> [What you should do]: With the images removed, return every line below exactly as it reads.

(Dataset excerpts Opens)

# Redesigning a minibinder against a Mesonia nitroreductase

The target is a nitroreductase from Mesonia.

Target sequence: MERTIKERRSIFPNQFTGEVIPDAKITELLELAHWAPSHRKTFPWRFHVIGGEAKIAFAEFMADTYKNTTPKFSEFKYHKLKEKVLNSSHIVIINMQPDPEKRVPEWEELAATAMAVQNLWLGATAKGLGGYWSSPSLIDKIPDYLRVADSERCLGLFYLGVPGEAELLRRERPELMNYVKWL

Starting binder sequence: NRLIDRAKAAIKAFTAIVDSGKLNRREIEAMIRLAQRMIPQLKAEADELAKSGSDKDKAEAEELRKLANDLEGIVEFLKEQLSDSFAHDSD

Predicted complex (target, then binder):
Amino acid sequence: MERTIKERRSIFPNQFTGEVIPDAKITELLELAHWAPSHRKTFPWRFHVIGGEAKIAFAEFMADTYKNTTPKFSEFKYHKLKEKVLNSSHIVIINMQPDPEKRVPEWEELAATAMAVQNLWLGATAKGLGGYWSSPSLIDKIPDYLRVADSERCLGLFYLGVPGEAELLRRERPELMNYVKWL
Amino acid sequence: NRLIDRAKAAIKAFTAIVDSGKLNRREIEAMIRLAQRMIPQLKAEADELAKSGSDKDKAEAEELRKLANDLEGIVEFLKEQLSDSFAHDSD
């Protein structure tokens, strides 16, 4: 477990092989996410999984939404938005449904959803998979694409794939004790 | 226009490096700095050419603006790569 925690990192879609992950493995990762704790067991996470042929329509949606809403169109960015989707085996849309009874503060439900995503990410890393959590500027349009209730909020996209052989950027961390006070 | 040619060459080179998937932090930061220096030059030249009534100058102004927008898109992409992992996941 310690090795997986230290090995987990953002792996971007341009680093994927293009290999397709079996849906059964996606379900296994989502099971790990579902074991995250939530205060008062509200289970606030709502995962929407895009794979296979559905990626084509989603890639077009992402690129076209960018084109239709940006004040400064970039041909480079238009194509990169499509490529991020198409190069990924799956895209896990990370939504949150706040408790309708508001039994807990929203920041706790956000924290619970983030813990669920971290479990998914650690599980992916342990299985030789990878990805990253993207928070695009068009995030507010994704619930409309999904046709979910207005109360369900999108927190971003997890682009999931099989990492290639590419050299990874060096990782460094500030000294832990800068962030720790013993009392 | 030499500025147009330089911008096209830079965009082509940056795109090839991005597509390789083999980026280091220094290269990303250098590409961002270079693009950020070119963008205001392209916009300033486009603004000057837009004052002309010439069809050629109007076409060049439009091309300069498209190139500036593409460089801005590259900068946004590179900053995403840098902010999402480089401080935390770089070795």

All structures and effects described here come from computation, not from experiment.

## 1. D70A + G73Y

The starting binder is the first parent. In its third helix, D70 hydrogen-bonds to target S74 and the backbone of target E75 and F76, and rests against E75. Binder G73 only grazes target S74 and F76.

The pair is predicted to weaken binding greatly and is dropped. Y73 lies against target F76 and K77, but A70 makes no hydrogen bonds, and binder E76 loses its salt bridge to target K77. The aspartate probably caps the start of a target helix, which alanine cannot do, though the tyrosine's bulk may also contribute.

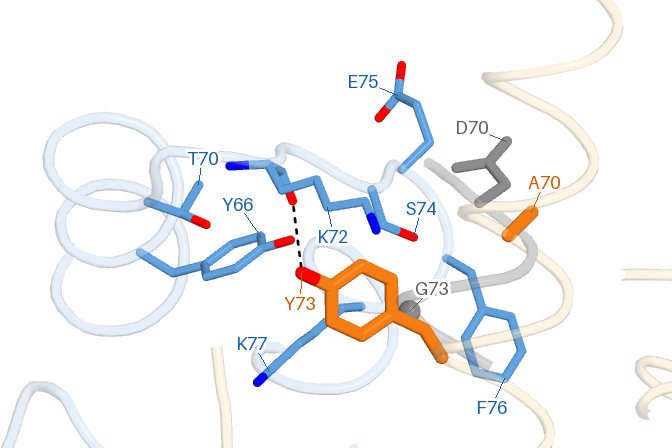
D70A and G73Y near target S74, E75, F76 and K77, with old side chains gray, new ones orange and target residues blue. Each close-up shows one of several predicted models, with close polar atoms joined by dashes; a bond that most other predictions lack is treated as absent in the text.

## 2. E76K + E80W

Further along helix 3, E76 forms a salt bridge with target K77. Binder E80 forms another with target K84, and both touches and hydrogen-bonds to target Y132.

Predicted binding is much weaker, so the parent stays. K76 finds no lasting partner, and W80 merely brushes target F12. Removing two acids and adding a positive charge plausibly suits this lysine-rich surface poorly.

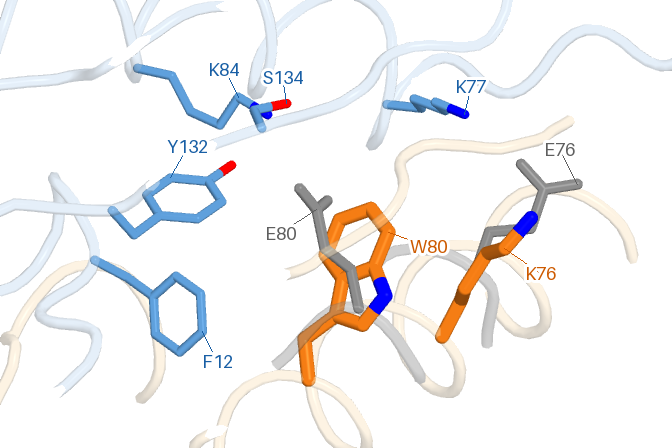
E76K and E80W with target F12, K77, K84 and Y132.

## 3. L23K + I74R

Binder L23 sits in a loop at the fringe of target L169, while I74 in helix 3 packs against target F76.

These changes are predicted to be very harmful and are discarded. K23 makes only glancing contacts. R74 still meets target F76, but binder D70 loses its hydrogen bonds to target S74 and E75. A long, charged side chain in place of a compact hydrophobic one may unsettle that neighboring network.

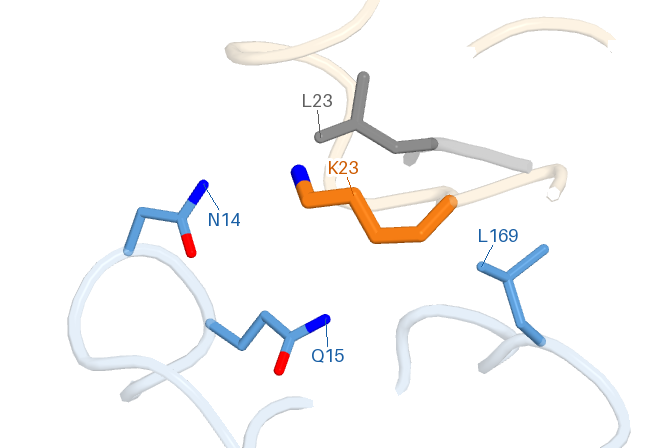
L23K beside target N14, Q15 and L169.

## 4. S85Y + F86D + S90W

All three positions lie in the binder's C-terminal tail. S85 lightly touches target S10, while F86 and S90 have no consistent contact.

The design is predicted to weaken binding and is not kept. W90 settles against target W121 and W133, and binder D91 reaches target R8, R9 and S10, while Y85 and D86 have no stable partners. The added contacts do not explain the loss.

(Dataset excerpts Closes)

> [Written reply]:
# Redesigning a minibinder against a Mesonia nitroreductase

The target is a nitroreductase from Mesonia.

Target sequence: MERTIKERRSIFPNQFTGEVIPDAKITELLELAHWAPSHRKTFPWRFHVIGGEAKIAFAEFMADTYKNTTPKFSEFKYHKLKEKVLNSSHIVIINMQPDPEKRVPEWEELAATAMAVQNLWLGATAKGLGGYWSSPSLIDKIPDYLRVADSERCLGLFYLGVPGEAELLRRERPELMNYVKWL

Starting binder sequence: NRLIDRAKAAIKAFTAIVDSGKLNRREIEAMIRLAQRMIPQLKAEADELAKSGSDKDKAEAEELRKLANDLEGIVEFLKEQLSDSFAHDSD

Predicted complex (target, then binder):
Amino acid sequence: MERTIKERRSIFPNQFTGEVIPDAKITELLELAHWAPSHRKTFPWRFHVIGGEAKIAFAEFMADTYKNTTPKFSEFKYHKLKEKVLNSSHIVIINMQPDPEKRVPEWEELAATAMAVQNLWLGATAKGLGGYWSSPSLIDKIPDYLRVADSERCLGLFYLGVPGEAELLRRERPELMNYVKWL
Amino acid sequence: NRLIDRAKAAIKAFTAIVDSGKLNRREIEAMIRLAQRMIPQLKAEADELAKSGSDKDKAEAEELRKLANDLEGIVEFLKEQLSDSFAHDSD
């Protein structure tokens, strides 16, 4: 477990092989996410999984939404938005449904959803998979694409794939004790 | 226009490096700095050419603006790569 925690990192879609992950493995990762704790067991996470042929329509949606809403169109960015989707085996849309009874503060439900995503990410890393959590500027349009209730909020996209052989950027961390006070 | 040619060459080179998937932090930061220096030059030249009534100058102004927008898109992409992992996941 310690090795997986230290090995987990953002792996971007341009680093994927293009290999397709079996849906059964996606379900296994989502099971790990579902074991995250939530205060008062509200289970606030709502995962929407895009794979296979559905990626084509989603890639077009992402690129076209960018084109239709940006004040400064970039041909480079238009194509990169499509490529991020198409190069990924799956895209896990990370939504949150706040408790309708508001039994807990929203920041706790956000924290619970983030813990669920971290479990998914650690599980992916342990299985030789990878990805990253993207928070695009068009995030507010994704619930409309999904046709979910207005109360369900999108927190971003997890682009999931099989990492290639590419050299990874060096990782460094500030000294832990800068962030720790013993009392 | 030499500025147009330089911008096209830079965009082509940056795109090839991005597509390789083999980026280091220094290269990303250098590409961002270079693009950020070119963008205001392209916009300033486009603004000057837009004052002309010439069809050629109007076409060049439009091309300069498209190139500036593409460089801005590259900068946004590179900053995403840098902010999402480089401080935390770089070795």

All structures and effects described here come from computation, not from experiment.

## 1. D70A + G73Y

The starting binder is the first parent. In its third helix, D70 hydrogen-bonds to target S74 and the backbone of target E75 and F76, and rests against E75. Binder G73 only grazes target S74 and F76.

The pair is predicted to weaken binding greatly and is dropped. Y73 lies against target F76 and K77, but A70 makes no hydrogen bonds, and binder E76 loses its salt bridge to target K77. The aspartate probably caps the start of a target helix, which alanine cannot do, though the tyrosine's bulk may also contribute.

D70A and G73Y near target S74, E75, F76 and K77, with old side chains gray, new ones orange and target residues blue. Each close-up shows one of several predicted models, with close polar atoms joined by dashes; a bond that most other predictions lack is treated as absent in the text.

## 2. E76K + E80W

Further along helix 3, E76 forms a salt bridge with target K77. Binder E80 forms another with target K84, and both touches and hydrogen-bonds to target Y132.

Predicted binding is much weaker, so the parent stays. K76 finds no lasting partner, and W80 merely brushes target F12. Removing two acids and adding a positive charge plausibly suits this lysine-rich surface poorly.

E76K and E80W with target F12, K77, K84 and Y132.

## 3. L23K + I74R

Binder L23 sits in a loop at the fringe of target L169, while I74 in helix 3 packs against target F76.

These changes are predicted to be very harmful and are discarded. K23 makes only glancing contacts. R74 still meets target F76, but binder D70 loses its hydrogen bonds to target S74 and E75. A long, charged side chain in place of a compact hydrophobic one may unsettle that neighboring network.

L23K beside target N14, Q15 and L169.

## 4. S85Y + F86D + S90W

All three positions lie in the binder's C-terminal tail. S85 lightly touches target S10, while F86 and S90 have no consistent contact.

The design is predicted to weaken binding and is not kept. W90 settles against target W121 and W133, and binder D91 reaches target R8, R9 and S10, while Y85 and D86 have no stable partners. The added contacts do not explain the loss.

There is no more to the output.